When you copy the material below, keep every line exact and drop the pictures.

══════════

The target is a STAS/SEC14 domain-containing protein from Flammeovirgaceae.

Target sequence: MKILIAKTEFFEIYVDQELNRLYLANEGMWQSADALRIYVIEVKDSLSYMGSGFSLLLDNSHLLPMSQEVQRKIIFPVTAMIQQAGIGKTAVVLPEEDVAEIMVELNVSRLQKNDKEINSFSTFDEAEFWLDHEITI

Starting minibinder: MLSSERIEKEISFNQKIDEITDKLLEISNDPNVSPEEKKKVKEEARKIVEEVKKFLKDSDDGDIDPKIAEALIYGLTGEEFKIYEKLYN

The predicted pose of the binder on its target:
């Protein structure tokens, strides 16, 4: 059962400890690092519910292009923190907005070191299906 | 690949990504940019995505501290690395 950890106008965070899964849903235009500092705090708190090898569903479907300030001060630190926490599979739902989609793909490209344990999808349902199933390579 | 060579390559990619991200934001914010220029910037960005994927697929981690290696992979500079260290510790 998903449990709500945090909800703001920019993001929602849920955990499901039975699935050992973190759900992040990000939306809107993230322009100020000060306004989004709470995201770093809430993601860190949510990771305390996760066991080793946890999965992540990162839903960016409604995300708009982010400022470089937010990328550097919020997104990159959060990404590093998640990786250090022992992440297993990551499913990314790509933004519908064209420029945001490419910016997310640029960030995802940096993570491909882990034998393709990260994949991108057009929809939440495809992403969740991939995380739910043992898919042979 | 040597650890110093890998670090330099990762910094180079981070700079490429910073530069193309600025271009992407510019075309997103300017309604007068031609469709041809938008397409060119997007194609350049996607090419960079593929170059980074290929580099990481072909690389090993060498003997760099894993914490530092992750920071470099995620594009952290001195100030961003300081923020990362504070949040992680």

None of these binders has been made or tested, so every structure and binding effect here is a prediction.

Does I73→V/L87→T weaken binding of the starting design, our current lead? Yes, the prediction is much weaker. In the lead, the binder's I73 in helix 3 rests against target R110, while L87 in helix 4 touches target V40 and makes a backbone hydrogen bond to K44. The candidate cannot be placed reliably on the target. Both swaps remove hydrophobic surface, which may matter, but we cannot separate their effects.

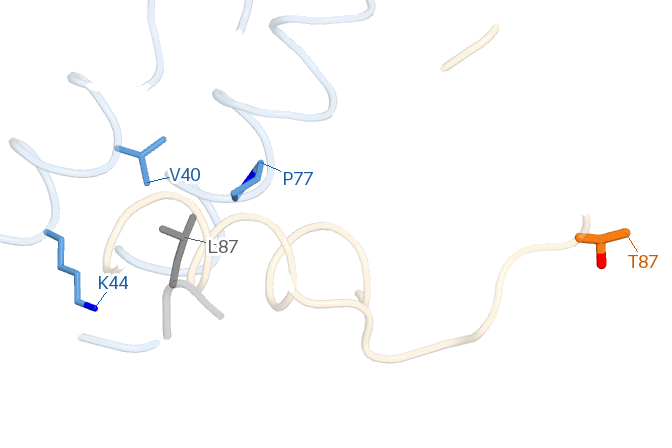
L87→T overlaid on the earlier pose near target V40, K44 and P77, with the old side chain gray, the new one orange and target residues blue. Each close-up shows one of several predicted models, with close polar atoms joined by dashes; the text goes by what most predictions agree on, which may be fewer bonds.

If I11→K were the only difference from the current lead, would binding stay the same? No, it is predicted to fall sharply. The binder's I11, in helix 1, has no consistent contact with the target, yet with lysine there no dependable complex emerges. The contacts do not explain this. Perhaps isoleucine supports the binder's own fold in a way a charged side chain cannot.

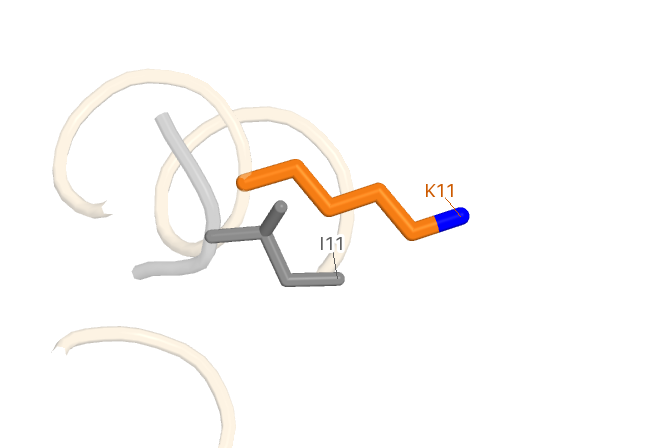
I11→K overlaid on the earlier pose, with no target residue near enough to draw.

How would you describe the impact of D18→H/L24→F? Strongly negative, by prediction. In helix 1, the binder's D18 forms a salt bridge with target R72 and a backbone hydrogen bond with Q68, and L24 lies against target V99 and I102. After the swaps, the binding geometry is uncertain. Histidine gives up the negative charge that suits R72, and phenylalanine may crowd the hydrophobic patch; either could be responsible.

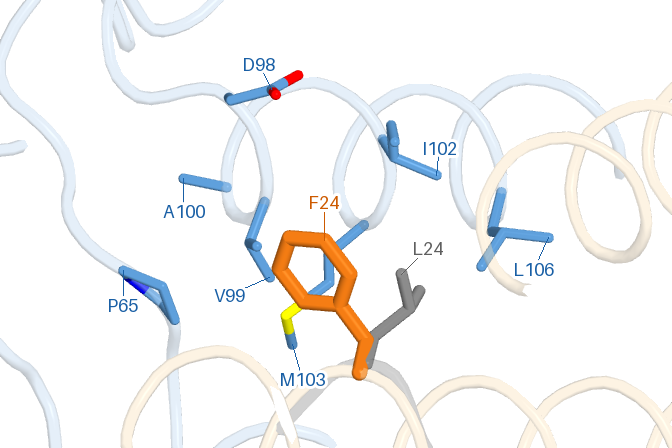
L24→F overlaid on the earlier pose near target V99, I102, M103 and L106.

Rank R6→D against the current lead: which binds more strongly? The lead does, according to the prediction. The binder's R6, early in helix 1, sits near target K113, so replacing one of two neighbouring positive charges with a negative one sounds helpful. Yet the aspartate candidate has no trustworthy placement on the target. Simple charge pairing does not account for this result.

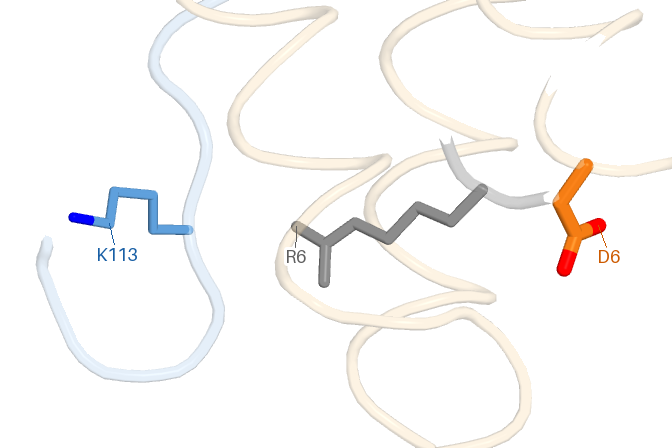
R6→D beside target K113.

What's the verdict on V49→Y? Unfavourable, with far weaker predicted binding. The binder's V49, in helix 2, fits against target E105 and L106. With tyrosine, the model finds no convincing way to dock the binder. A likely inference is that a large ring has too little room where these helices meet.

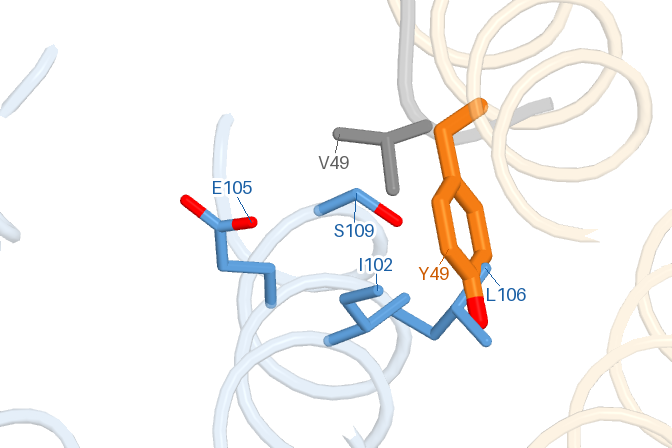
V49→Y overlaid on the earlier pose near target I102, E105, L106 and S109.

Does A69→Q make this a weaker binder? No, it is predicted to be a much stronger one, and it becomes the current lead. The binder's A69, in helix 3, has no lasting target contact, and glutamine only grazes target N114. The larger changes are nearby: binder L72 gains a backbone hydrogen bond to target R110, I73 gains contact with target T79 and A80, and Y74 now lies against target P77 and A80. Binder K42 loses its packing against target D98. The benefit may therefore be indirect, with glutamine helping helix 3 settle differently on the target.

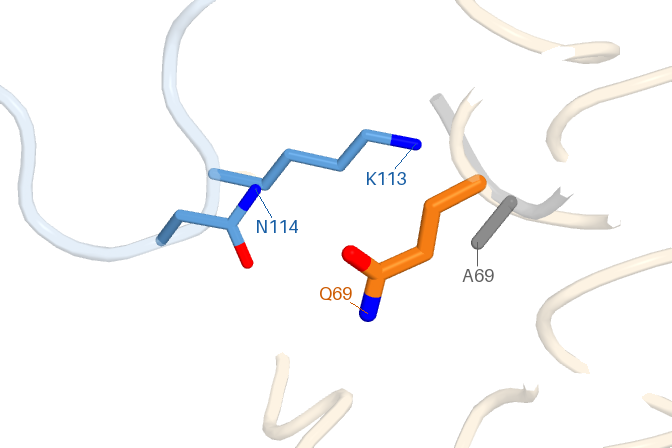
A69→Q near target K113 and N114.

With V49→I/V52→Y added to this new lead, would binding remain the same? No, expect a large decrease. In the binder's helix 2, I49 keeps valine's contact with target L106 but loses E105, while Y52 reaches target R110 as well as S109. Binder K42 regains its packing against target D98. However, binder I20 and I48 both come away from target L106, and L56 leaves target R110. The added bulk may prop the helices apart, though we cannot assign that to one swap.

══════════

Task answer:
The target is a STAS/SEC14 domain-containing protein from Flammeovirgaceae.

Target sequence: MKILIAKTEFFEIYVDQELNRLYLANEGMWQSADALRIYVIEVKDSLSYMGSGFSLLLDNSHLLPMSQEVQRKIIFPVTAMIQQAGIGKTAVVLPEEDVAEIMVELNVSRLQKNDKEINSFSTFDEAEFWLDHEITI

Starting minibinder: MLSSERIEKEISFNQKIDEITDKLLEISNDPNVSPEEKKKVKEEARKIVEEVKKFLKDSDDGDIDPKIAEALIYGLTGEEFKIYEKLYN

The predicted pose of the binder on its target:
């Protein structure tokens, strides 16, 4: 059962400890690092519910292009923190907005070191299906 | 690949990504940019995505501290690395 950890106008965070899964849903235009500092705090708190090898569903479907300030001060630190926490599979739902989609793909490209344990999808349902199933390579 | 060579390559990619991200934001914010220029910037960005994927697929981690290696992979500079260290510790 998903449990709500945090909800703001920019993001929602849920955990499901039975699935050992973190759900992040990000939306809107993230322009100020000060306004989004709470995201770093809430993601860190949510990771305390996760066991080793946890999965992540990162839903960016409604995300708009982010400022470089937010990328550097919020997104990159959060990404590093998640990786250090022992992440297993990551499913990314790509933004519908064209420029945001490419910016997310640029960030995802940096993570491909882990034998393709990260994949991108057009929809939440495809992403969740991939995380739910043992898919042979 | 040597650890110093890998670090330099990762910094180079981070700079490429910073530069193309600025271009992407510019075309997103300017309604007068031609469709041809938008397409060119997007194609350049996607090419960079593929170059980074290929580099990481072909690389090993060498003997760099894993914490530092992750920071470099995620594009952290001195100030961003300081923020990362504070949040992680």

None of these binders has been made or tested, so every structure and binding effect here is a prediction.

Does I73→V/L87→T weaken binding of the starting design, our current lead? Yes, the prediction is much weaker. In the lead, the binder's I73 in helix 3 rests against target R110, while L87 in helix 4 touches target V40 and makes a backbone hydrogen bond to K44. The candidate cannot be placed reliably on the target. Both swaps remove hydrophobic surface, which may matter, but we cannot separate their effects.

L87→T overlaid on the earlier pose near target V40, K44 and P77, with the old side chain gray, the new one orange and target residues blue. Each close-up shows one of several predicted models, with close polar atoms joined by dashes; the text goes by what most predictions agree on, which may be fewer bonds.

If I11→K were the only difference from the current lead, would binding stay the same? No, it is predicted to fall sharply. The binder's I11, in helix 1, has no consistent contact with the target, yet with lysine there no dependable complex emerges. The contacts do not explain this. Perhaps isoleucine supports the binder's own fold in a way a charged side chain cannot.

I11→K overlaid on the earlier pose, with no target residue near enough to draw.

How would you describe the impact of D18→H/L24→F? Strongly negative, by prediction. In helix 1, the binder's D18 forms a salt bridge with target R72 and a backbone hydrogen bond with Q68, and L24 lies against target V99 and I102. After the swaps, the binding geometry is uncertain. Histidine gives up the negative charge that suits R72, and phenylalanine may crowd the hydrophobic patch; either could be responsible.

L24→F overlaid on the earlier pose near target V99, I102, M103 and L106.

Rank R6→D against the current lead: which binds more strongly? The lead does, according to the prediction. The binder's R6, early in helix 1, sits near target K113, so replacing one of two neighbouring positive charges with a negative one sounds helpful. Yet the aspartate candidate has no trustworthy placement on the target. Simple charge pairing does not account for this result.

R6→D beside target K113.

What's the verdict on V49→Y? Unfavourable, with far weaker predicted binding. The binder's V49, in helix 2, fits against target E105 and L106. With tyrosine, the model finds no convincing way to dock the binder. A likely inference is that a large ring has too little room where these helices meet.

V49→Y overlaid on the earlier pose near target I102, E105, L106 and S109.

Does A69→Q make this a weaker binder? No, it is predicted to be a much stronger one, and it becomes the current lead. The binder's A69, in helix 3, has no lasting target contact, and glutamine only grazes target N114. The larger changes are nearby: binder L72 gains a backbone hydrogen bond to target R110, I73 gains contact with target T79 and A80, and Y74 now lies against target P77 and A80. Binder K42 loses its packing against target D98. The benefit may therefore be indirect, with glutamine helping helix 3 settle differently on the target.

A69→Q near target K113 and N114.

With V49→I/V52→Y added to this new lead, would binding remain the same? No, expect a large decrease. In the binder's helix 2, I49 keeps valine's contact with target L106 but loses E105, while Y52 reaches target R110 as well as S109. Binder K42 regains its packing against target D98. However, binder I20 and I48 both come away from target L106, and L56 leaves target R110. The added bulk may prop the helices apart, though we cannot assign that to one swap.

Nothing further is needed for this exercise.